The desired outcome is GFP expression only when theophylline is present.

2. Components

The membrane would be made from phospholipids and cholesterol. Inside the vesicle, I would put bacterial cell-free Tx/Tl extract, amino acids, NTPs, energy mix, salts, buffer, and DNA for GFP controlled by a theophylline riboswitch.

I would use a bacterial Tx/Tl system because this design only needs a small-molecule sensor and GFP expression. The synthetic cell would communicate with the environment by allowing theophylline to cross the membrane. If that does not work well, I would add a small pore or transporter.

3. Experimental details

Lipids: POPC and cholesterol.

Genes: GFP under a T7 promoter with a theophylline-responsive riboswitch.
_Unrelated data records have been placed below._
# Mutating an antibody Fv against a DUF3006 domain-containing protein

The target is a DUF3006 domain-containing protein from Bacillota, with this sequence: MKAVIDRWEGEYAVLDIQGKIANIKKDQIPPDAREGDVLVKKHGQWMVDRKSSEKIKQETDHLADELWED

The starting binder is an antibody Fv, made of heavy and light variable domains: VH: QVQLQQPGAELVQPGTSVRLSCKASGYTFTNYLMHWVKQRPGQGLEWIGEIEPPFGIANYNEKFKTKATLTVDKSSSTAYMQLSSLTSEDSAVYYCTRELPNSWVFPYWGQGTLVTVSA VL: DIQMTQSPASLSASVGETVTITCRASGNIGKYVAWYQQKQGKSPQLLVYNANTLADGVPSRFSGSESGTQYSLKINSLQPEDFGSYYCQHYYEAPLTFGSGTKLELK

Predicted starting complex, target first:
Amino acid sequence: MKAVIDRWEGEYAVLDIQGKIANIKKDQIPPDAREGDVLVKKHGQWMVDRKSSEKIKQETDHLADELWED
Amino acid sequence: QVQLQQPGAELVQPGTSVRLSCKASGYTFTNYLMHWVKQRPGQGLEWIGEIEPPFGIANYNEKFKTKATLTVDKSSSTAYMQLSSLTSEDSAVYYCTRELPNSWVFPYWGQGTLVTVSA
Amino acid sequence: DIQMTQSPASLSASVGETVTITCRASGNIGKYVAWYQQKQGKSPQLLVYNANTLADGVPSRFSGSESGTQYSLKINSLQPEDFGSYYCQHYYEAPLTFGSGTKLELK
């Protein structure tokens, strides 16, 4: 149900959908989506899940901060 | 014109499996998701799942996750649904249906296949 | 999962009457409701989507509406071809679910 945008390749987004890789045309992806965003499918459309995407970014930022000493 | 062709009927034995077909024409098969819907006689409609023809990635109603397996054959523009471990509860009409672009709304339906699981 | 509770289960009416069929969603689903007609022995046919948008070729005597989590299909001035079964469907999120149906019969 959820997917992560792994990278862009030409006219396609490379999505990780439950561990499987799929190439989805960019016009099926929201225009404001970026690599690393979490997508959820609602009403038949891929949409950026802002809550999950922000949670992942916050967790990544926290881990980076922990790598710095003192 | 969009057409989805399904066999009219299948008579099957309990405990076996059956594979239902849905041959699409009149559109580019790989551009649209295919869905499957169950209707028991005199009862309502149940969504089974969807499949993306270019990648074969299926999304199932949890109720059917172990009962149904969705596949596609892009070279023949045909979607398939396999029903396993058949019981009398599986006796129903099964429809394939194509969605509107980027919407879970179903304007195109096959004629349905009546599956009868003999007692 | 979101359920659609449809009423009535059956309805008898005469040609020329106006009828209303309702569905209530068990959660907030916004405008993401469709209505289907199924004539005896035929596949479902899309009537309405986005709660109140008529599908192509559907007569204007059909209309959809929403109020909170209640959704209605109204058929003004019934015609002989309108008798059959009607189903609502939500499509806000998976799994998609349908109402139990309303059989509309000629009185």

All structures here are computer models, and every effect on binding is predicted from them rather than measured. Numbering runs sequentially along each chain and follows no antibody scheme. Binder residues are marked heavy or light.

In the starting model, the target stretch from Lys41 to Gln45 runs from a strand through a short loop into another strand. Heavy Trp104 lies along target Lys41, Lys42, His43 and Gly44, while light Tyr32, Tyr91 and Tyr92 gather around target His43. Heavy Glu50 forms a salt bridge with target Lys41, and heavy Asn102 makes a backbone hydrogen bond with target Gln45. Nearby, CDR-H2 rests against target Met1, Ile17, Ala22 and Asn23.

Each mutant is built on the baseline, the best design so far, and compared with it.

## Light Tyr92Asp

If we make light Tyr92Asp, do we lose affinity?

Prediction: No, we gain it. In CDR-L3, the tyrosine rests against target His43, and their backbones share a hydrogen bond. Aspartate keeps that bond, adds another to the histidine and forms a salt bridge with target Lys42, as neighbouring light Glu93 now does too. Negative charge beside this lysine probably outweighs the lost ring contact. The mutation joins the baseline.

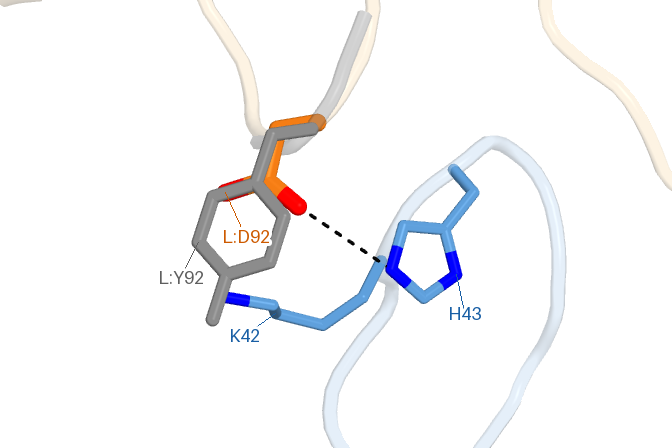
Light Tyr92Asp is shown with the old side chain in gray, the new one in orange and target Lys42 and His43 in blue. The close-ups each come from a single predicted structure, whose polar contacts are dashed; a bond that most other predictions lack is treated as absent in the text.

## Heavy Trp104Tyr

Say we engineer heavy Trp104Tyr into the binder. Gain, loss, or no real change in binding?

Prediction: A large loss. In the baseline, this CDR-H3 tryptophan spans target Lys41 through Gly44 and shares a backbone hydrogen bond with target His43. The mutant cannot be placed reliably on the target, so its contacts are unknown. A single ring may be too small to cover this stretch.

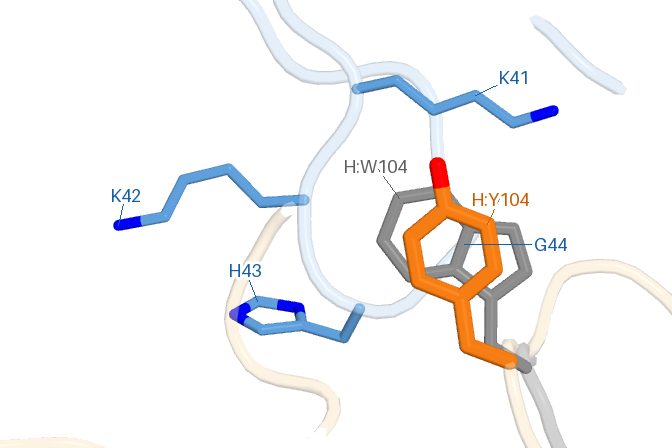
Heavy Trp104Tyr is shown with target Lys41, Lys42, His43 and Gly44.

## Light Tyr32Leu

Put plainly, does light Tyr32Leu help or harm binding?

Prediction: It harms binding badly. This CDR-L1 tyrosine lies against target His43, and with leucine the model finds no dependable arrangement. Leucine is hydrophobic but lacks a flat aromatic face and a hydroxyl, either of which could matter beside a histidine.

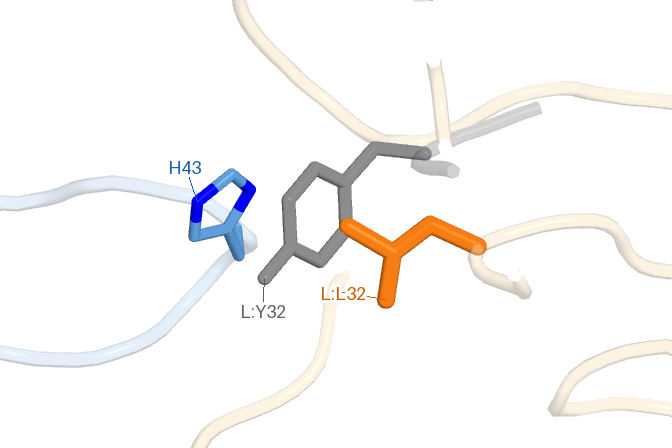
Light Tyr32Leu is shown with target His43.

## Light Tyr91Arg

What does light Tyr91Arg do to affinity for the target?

Other components: bacterial Tx/Tl extract, amino acids, NTPs, energy regeneration mix, salts, and buffer.

I would measure the system by comparing fluorescence with and without theophylline. If the system works, the sample with theophylline should have much stronger GFP signal.

Homework question from Peter Nguyen

My idea is a freeze-dried cell-free paper test for water contamination.

The paper would contain dried cell-free reactions. When someone adds a water sample, the reaction rehydrates. If the target contaminant is present, the sensor turns on a visible reporter, such as a color change or fluorescence.

The societal problem is that many places need cheap and simple water testing. This could be useful because it would not require a full lab.

The main limitation is that the reaction would probably be one-time use and could lose activity during storage. I would address this by freeze-drying with stabilizers like trehalose and sealing the paper from humidity.

Homework question from Ally Huang

1. Background

A useful space biology problem is checking whether stored or recycled water has microbial contamination. In space, equipment, time, and storage are limited, so a small test would be valuable.

2. Target

I would target bacterial 16S rRNA as a general marker of bacterial contamination.

3. Relation to space biology

This target is relevant because water systems in spacecraft need to stay safe. A cell-free sensor could detect contamination without needing to grow bacteria in culture.

4. Research goal

The goal is to make a freeze-dried cell-free sensor that detects bacterial contamination in spacecraft water. This would be lightweight, easy to store, and simple to activate with a water sample.

5. Experimental plan

I would make freeze-dried cell-free reactions containing the sensor and reporter. I would test clean water as a negative control and water with added bacterial RNA or DNA as a positive control. Then I would measure color change or fluorescence after rehydration.

Final Project: Slide added, Twist and other reagants submitted.